Посреди двора, под большим каштановым деревом, возвышалось нечто вроде трона. Бедное, старое кресло, еще великолепное в тени большой пыльной залы, из которой его вытащили, как будто пугалось чести, которую ему делал яркий свет дня, несмотря на обои, снятые со стены и замысловато прицепленные к ветвям дерева, чтобы служить балдахином над троном. Обои, которые не выбирали, потому что других не было, представляли мученичество какого-то католического святого. Он изгибался с веревкой на шее — гибельное предзнаменование — среди толпы палачей и римских воинов в уродливых касках. Там и сям художник рассыпал на земле гвозди, раскаленное железо, топоры, ножи и стрелы — словом, все принадлежности пыток. Но хотя на эти обои любопытно было посмотреть, зрители оставляли их без внимания для зрелища еще более странного. На двор приносили на носилках или привозили в телегах с тюфяками и соломой больных жалкой наружности, за которыми шла толпа поселян или горожан. Офицеры нового короля ставили этих больных в ряд с правой стороны трона, зрителей с левой, и взоры всех звали монарха, который одним прикосновением должен был вылечить этих несчастных, если он действительно был французским королем.

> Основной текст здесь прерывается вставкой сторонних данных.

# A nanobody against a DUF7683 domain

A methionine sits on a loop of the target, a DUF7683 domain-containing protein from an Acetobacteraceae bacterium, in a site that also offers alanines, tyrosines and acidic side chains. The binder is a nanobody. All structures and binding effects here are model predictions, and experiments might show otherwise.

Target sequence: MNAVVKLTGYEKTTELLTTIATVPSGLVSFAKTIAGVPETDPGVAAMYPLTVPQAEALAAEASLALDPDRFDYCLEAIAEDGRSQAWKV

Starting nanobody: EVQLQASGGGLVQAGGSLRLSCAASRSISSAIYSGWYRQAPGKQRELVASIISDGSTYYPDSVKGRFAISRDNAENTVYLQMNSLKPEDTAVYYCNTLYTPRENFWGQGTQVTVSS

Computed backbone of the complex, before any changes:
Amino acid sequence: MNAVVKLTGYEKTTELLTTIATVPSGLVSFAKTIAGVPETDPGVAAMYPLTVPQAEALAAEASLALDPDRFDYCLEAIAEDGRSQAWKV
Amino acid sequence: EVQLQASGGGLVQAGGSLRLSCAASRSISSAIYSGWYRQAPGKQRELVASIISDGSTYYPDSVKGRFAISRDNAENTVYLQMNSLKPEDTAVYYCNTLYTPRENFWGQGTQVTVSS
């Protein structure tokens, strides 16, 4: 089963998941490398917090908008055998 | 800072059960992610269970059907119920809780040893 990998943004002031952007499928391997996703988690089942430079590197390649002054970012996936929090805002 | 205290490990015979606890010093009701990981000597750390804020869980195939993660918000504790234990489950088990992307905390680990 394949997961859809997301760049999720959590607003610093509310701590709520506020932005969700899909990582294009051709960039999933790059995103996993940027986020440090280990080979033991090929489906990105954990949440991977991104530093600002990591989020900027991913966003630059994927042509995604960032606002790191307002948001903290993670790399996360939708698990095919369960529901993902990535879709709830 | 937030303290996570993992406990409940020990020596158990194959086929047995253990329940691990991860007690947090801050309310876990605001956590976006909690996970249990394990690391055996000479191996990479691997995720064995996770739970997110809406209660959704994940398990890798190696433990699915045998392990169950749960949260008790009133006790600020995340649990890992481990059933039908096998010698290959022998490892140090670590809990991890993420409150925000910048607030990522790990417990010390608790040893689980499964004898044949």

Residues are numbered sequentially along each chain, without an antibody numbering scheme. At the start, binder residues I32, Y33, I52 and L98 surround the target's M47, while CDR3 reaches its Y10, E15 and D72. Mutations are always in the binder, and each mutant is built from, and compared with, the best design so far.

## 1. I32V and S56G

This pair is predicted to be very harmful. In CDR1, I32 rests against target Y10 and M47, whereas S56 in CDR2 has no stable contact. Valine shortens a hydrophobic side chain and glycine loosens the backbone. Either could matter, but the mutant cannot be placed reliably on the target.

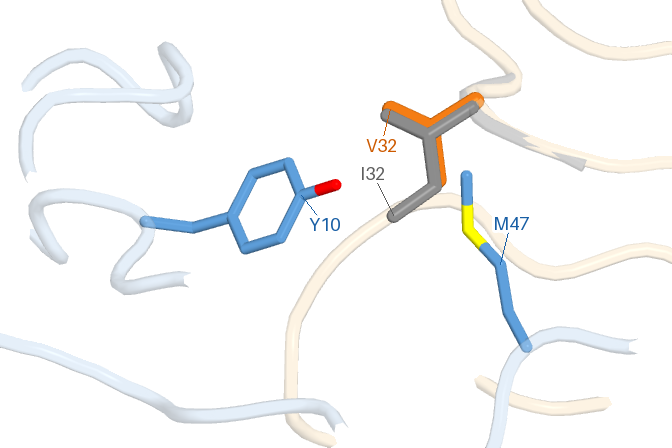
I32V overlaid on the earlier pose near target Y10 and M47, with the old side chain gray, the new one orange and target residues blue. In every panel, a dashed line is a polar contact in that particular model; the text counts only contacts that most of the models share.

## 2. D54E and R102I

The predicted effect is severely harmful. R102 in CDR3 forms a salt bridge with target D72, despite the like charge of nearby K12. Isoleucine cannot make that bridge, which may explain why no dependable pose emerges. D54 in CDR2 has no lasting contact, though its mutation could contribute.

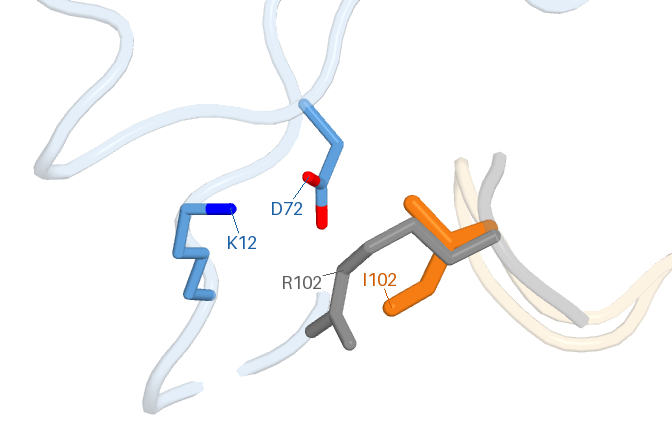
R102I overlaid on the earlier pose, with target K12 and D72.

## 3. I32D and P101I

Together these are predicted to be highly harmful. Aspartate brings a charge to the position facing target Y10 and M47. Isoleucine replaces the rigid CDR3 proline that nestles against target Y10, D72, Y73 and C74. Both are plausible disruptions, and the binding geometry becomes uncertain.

За два дня перед тем ла Раме получил из Парижа записку, в которой заключались только эти слова:
Так как он не мог не узнать руки, начертавшей эти слова, так как к записке была приложена порядочная сумма, назначенная на издержки для этой церемонии, ла Раме хотел повиноваться своей покровительнице; это было средством нанести сильный удар суеверных умам в провинции; это было присвоение преимущества, особенно принадлежавшего французскому королю. Ла Раме собирался вылечивать золотушных перед своим народом.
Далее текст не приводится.